Following four hours of ground school, Carpenter spent two hours flying in the Mustang with instructor Travis Holland. Not only was that her first time in the jet’s right seat; it was also the first time that Tom had handed his Mustang keys over to a stranger.
“The Companion course emphasized the importance of truly being the pilot in command,” Jan added. “For example, we’re trained to tell ATC we need a 20-mile final, and if [ATC] tries to talk you out of it, you insist on it so you have plenty of time to go through the checklist and do what you need to do to properly configure the airplane to land.”
That experience also whetted her appetite to start her own flight training. Following the axiom, “learn on what you fly,” she and Tom purchased a 2011 C182T equipped with a similar Garmin G1000 panel as seen in their Mustang, and even air conditioning (“that was the best part!”)
She began her training in Wichita, KS in April 2014 under the expert tutelage of Kirby Ortega, who until May 2013 served as chief pilot for piston-engine operations at Cessna. “I was tickled pink to watch her go through her training,” Tom added. “To Kirby’s credit, he always made it fun, and he broke it down in such a way that it was never too stressful for her. If you approach flying in small steps, it’s never overwhelming – and I think that’s the key to getting to the end.” Kirby will be one of the Companion Course instructors this year at the Broodmoor.
Jan first soloed in October, and as winter settled in she and Tom relocated the plane to Florida. “I did some training there with another instructor, but the weather was really horrible and we weren’t able to complete the training as hoped,” she added. “We brought the plane back to Wichita in spring, and I wrapped everything up with my checkride on July 6th.”
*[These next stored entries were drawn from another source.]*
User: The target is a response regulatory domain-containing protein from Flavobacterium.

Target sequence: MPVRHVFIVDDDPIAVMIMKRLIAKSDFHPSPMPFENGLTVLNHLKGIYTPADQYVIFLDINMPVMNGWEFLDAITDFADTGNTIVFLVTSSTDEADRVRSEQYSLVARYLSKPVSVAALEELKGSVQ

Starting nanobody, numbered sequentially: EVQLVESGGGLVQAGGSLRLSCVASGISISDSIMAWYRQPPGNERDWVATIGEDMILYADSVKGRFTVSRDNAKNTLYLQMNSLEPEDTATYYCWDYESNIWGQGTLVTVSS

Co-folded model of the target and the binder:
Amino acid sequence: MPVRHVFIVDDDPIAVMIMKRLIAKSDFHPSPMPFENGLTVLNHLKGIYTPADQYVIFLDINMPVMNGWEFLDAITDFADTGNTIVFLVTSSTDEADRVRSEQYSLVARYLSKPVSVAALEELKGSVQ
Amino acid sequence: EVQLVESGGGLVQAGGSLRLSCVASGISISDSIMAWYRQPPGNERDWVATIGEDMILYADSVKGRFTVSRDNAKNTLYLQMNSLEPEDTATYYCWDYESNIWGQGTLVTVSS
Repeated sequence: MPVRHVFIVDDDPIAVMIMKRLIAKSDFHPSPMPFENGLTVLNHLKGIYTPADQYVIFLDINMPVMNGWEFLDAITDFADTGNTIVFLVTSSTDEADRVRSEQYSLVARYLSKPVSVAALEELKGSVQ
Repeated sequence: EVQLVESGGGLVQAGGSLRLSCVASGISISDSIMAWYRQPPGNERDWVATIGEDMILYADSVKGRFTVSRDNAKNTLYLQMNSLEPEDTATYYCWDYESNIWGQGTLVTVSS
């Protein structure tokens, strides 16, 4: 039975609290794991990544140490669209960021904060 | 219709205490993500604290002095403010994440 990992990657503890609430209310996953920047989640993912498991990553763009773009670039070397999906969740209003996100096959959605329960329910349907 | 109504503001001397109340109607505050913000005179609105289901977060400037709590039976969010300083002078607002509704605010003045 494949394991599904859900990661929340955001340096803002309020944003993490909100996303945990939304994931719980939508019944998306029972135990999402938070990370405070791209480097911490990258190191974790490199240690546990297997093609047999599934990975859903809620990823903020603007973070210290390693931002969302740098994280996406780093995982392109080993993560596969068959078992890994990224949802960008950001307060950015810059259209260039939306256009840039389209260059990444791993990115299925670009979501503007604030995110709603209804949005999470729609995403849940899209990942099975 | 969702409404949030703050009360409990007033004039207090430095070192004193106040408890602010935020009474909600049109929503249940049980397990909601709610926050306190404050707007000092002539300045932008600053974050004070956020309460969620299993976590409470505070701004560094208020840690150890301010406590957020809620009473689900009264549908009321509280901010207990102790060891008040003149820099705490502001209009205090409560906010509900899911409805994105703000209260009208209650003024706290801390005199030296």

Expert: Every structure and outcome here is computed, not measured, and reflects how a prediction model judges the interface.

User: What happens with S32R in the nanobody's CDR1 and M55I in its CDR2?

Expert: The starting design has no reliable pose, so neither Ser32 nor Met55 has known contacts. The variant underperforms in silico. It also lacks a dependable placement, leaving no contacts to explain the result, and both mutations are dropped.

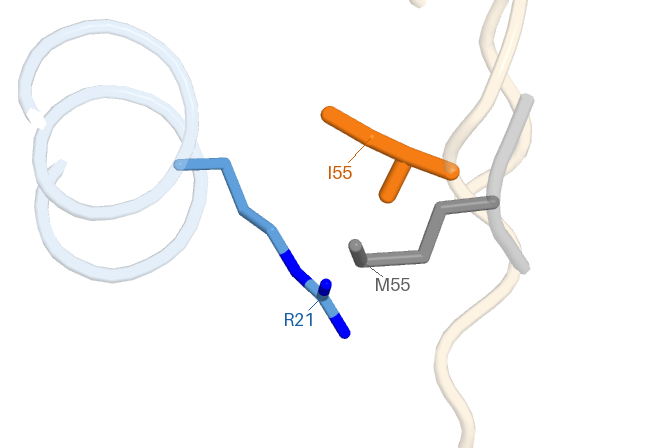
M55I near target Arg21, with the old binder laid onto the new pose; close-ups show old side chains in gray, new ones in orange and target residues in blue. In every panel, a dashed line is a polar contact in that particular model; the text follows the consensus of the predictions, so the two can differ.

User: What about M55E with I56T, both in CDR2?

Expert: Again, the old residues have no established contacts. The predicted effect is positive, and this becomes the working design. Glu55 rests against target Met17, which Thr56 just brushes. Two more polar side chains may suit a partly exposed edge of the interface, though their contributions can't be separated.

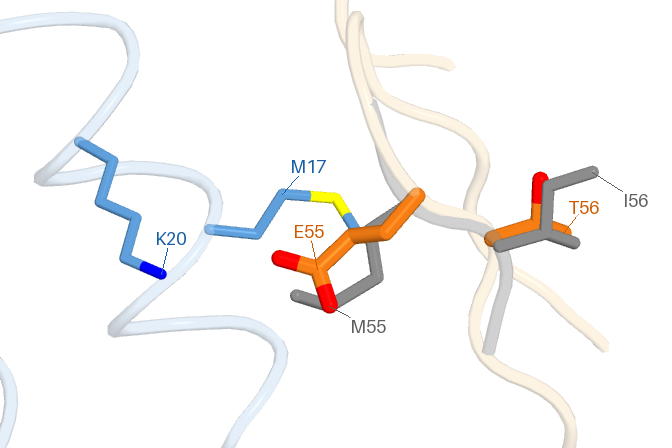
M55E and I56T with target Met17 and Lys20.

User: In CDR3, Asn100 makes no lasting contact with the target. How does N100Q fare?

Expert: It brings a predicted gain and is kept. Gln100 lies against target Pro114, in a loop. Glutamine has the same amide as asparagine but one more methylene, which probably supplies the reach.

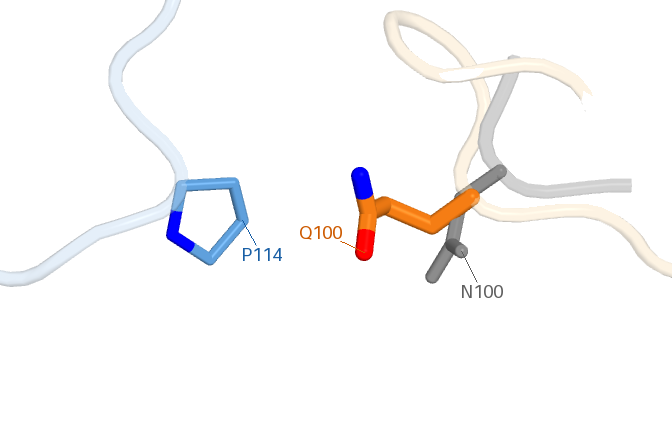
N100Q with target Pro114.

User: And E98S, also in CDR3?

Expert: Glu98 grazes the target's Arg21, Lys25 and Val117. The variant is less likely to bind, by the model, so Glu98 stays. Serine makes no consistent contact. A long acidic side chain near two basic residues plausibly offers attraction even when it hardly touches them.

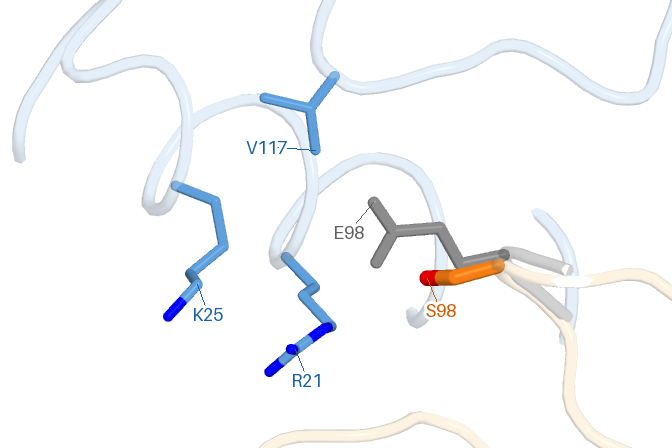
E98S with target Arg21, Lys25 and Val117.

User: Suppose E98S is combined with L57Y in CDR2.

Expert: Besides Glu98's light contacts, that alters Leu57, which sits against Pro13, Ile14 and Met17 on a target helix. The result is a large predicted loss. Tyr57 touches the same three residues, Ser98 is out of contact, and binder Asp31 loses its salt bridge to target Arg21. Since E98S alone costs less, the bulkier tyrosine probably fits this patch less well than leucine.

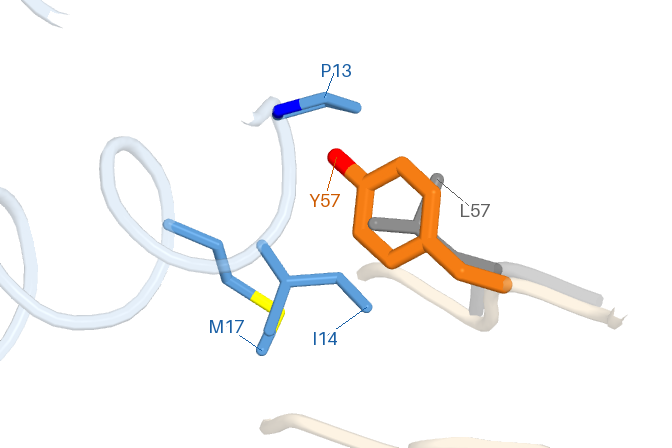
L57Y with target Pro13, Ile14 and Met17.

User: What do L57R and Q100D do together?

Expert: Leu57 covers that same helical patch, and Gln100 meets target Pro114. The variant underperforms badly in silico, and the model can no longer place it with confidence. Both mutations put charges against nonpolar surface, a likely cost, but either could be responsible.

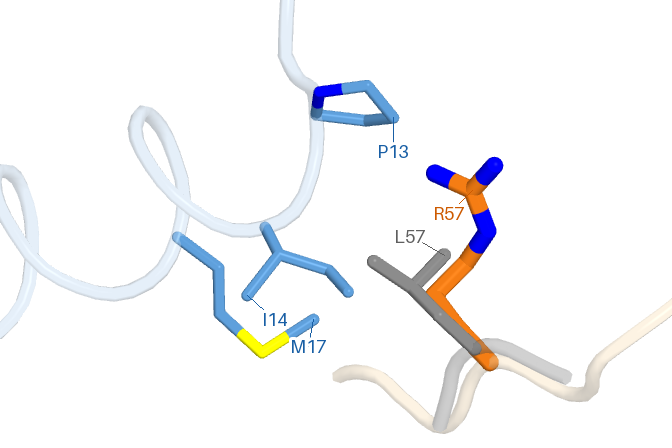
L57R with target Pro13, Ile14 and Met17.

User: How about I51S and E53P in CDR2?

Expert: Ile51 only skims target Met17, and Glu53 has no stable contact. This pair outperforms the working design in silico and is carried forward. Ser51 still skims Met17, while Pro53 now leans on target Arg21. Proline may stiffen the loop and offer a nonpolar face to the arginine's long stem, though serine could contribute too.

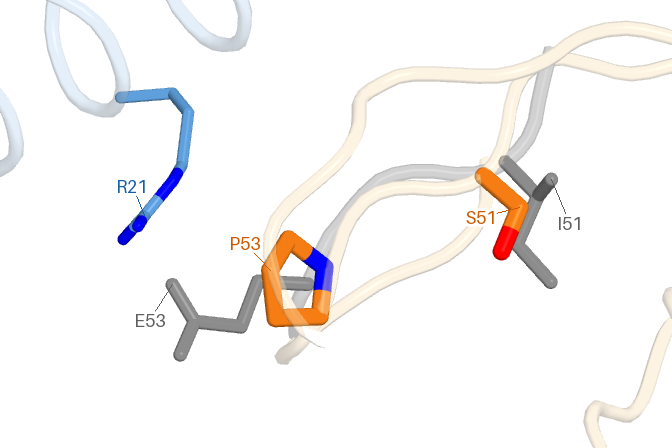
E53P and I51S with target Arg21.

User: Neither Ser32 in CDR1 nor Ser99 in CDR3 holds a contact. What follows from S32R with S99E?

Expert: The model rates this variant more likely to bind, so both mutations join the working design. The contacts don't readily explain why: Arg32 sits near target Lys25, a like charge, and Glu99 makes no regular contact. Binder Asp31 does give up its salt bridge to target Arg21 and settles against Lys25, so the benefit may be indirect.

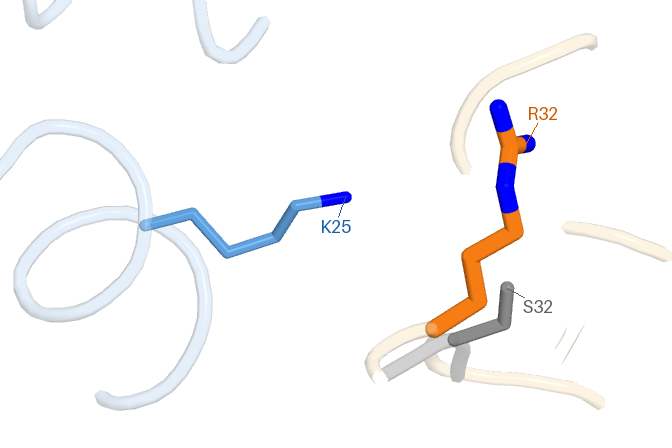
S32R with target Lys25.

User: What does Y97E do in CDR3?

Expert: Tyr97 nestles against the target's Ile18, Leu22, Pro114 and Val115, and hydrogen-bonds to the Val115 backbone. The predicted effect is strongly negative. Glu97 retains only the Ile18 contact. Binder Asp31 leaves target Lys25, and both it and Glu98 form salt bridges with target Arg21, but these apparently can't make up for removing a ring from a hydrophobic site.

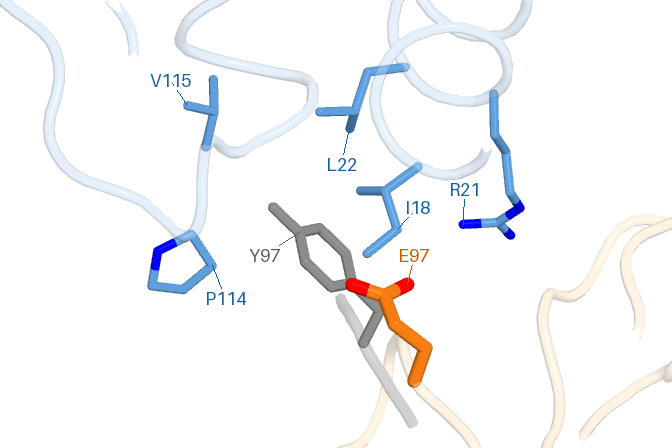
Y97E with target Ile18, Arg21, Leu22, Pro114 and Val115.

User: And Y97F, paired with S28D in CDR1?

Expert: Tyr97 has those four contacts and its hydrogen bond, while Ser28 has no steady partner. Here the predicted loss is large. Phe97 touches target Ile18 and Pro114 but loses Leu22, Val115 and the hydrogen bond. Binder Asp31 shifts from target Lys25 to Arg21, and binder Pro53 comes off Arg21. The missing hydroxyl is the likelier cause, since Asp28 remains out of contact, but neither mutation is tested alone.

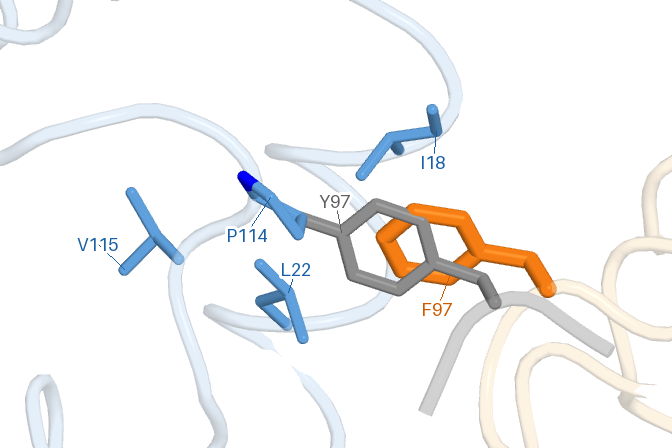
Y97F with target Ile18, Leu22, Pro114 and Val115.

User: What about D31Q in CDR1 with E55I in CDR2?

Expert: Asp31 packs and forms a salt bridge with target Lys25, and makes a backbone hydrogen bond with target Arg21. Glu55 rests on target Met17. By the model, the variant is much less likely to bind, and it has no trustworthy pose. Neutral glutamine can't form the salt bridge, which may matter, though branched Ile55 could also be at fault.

As one of the newest members of the flying community, Jan has continued to build time with her “license to learn,” including her first flight as PIC with a passenger, Tom.
“No duct tape was needed” to keep Tom from interfering, Jan laughed. “But, I did need to knock his hands away from a button or two. I’d learned with a different checklist than he’s used to, and I wasn’t going to deviate from that. It was a bit awkward at first, being in the left seat as PIC but with a non-instructor, senior pilot with many more hours sitting next to me.”
Jan is now considering her next step, which may include earning IFR, multi, and SIC ratings. “I have plenty of time, and I’m humbled to be part of a very small club,” she added. “Astronauts are part of this club.”
Flying won’t occupy all of her time, however, as in addition to riding Harleys and learning to play the harp, Jan is also an accomplished dancer. “Our promise was that once Jan got her license, I would take Argentine Tango lessons,” Tom said. “Dancing is a lot harder than learning to fly.”
(Tom’s own experiences transitioning from flying single-engine piston aircraft to a turbine, “First Plane, A Jet,” are chronicled in the Sept. 2015 issue of Twin and Turbine.)